** Action item **
Each line from the one containing "Client: Say we" through the end of the data must be retyped exactly, and no other line.

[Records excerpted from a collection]

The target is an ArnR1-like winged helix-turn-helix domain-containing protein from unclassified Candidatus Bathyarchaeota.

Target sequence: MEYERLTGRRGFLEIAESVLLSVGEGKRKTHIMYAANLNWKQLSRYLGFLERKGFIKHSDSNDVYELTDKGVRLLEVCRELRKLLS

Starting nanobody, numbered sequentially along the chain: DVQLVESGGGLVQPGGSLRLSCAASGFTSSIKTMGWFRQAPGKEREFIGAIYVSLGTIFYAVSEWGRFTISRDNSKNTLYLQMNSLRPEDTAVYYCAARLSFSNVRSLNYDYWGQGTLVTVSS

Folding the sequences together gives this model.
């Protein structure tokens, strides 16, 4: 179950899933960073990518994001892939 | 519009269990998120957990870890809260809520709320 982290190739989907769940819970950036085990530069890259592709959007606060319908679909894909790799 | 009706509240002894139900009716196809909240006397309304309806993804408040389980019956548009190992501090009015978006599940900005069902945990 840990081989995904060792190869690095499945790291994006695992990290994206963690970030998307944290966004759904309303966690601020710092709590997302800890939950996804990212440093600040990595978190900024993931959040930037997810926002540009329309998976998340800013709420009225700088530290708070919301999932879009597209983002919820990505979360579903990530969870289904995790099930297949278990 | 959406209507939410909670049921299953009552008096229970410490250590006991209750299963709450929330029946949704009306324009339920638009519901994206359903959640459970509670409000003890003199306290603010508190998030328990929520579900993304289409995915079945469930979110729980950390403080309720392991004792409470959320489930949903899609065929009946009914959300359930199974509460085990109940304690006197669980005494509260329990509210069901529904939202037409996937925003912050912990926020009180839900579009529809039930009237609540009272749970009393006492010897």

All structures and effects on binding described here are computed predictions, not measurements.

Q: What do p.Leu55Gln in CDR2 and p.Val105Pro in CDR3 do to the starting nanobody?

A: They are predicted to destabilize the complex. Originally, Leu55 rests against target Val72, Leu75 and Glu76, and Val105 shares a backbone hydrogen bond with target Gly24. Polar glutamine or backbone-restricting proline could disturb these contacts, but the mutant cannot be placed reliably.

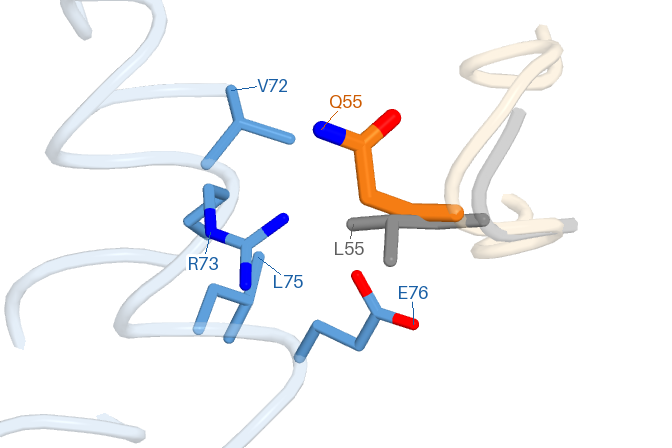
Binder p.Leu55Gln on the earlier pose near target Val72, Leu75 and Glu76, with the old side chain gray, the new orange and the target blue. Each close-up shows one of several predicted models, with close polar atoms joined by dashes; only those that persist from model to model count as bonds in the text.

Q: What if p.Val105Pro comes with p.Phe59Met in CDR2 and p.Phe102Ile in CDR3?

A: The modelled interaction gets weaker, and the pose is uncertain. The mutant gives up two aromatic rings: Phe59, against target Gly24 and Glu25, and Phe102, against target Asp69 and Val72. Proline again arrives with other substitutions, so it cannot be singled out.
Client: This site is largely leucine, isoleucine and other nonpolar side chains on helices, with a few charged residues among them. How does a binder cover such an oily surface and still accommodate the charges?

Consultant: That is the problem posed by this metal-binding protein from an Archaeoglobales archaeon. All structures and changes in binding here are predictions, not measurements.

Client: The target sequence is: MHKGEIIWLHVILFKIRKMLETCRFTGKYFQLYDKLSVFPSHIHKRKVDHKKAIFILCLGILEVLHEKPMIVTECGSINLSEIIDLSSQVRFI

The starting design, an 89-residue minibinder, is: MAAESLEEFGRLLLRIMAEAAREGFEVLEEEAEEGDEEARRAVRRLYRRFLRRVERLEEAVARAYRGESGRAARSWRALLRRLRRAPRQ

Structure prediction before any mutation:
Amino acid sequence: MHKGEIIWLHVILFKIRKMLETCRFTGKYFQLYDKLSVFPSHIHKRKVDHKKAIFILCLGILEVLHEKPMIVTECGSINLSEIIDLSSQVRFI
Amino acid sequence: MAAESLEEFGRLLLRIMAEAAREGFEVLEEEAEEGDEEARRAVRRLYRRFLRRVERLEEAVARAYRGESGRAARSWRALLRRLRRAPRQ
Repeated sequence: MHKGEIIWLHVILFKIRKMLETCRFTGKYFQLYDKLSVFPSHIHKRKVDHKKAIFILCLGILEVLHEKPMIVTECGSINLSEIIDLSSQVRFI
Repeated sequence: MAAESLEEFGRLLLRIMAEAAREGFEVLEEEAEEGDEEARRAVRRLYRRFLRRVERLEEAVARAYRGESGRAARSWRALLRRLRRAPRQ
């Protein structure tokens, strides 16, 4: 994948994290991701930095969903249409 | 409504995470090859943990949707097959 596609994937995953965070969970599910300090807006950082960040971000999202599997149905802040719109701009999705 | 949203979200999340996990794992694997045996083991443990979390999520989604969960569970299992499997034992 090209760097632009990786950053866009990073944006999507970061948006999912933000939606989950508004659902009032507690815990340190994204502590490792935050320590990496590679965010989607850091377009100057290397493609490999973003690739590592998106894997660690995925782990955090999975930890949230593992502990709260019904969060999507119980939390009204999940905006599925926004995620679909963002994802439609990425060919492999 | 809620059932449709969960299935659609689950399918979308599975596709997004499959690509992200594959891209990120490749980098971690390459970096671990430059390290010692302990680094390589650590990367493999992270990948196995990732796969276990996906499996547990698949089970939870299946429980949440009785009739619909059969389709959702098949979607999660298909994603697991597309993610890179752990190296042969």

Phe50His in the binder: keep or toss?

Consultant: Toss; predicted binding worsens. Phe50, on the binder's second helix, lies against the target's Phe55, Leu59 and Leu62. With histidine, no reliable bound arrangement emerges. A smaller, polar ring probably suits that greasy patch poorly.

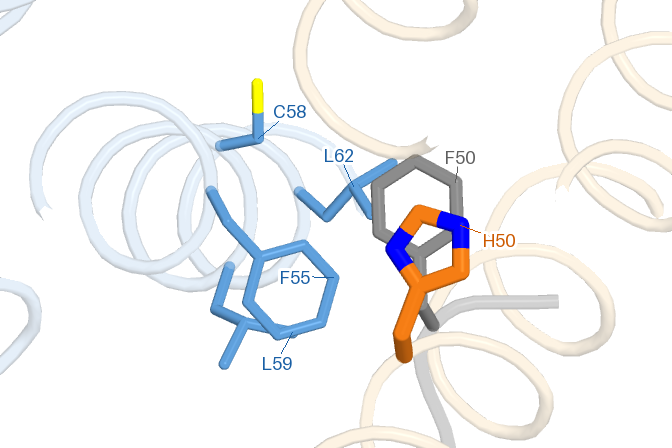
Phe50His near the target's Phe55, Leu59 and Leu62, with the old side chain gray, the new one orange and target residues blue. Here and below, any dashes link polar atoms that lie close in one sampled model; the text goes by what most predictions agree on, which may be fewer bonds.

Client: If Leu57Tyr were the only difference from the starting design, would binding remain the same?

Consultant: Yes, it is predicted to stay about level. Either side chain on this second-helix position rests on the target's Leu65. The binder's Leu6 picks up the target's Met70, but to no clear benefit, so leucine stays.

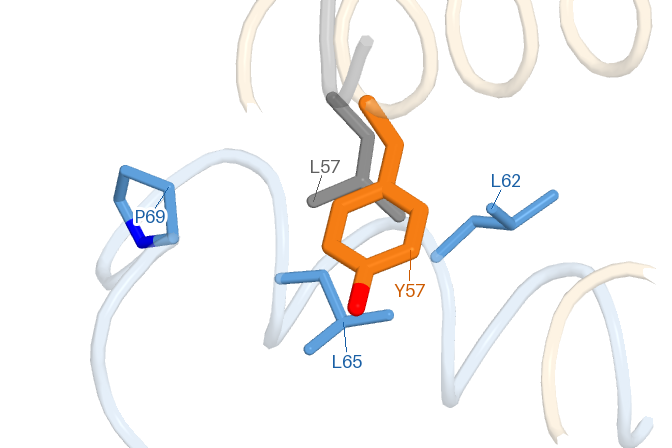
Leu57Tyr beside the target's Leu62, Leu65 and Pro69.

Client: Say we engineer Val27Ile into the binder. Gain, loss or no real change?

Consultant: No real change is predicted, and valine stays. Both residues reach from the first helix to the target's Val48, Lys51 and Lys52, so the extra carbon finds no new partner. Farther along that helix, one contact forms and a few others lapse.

** Result for this exercise **
Client: Say we engineer Val27Ile into the binder. Gain, loss or no real change?

Consultant: No real change is predicted, and valine stays. Both residues reach from the first helix to the target's Val48, Lys51 and Lys52, so the extra carbon finds no new partner. Farther along that helix, one contact forms and a few others lapse.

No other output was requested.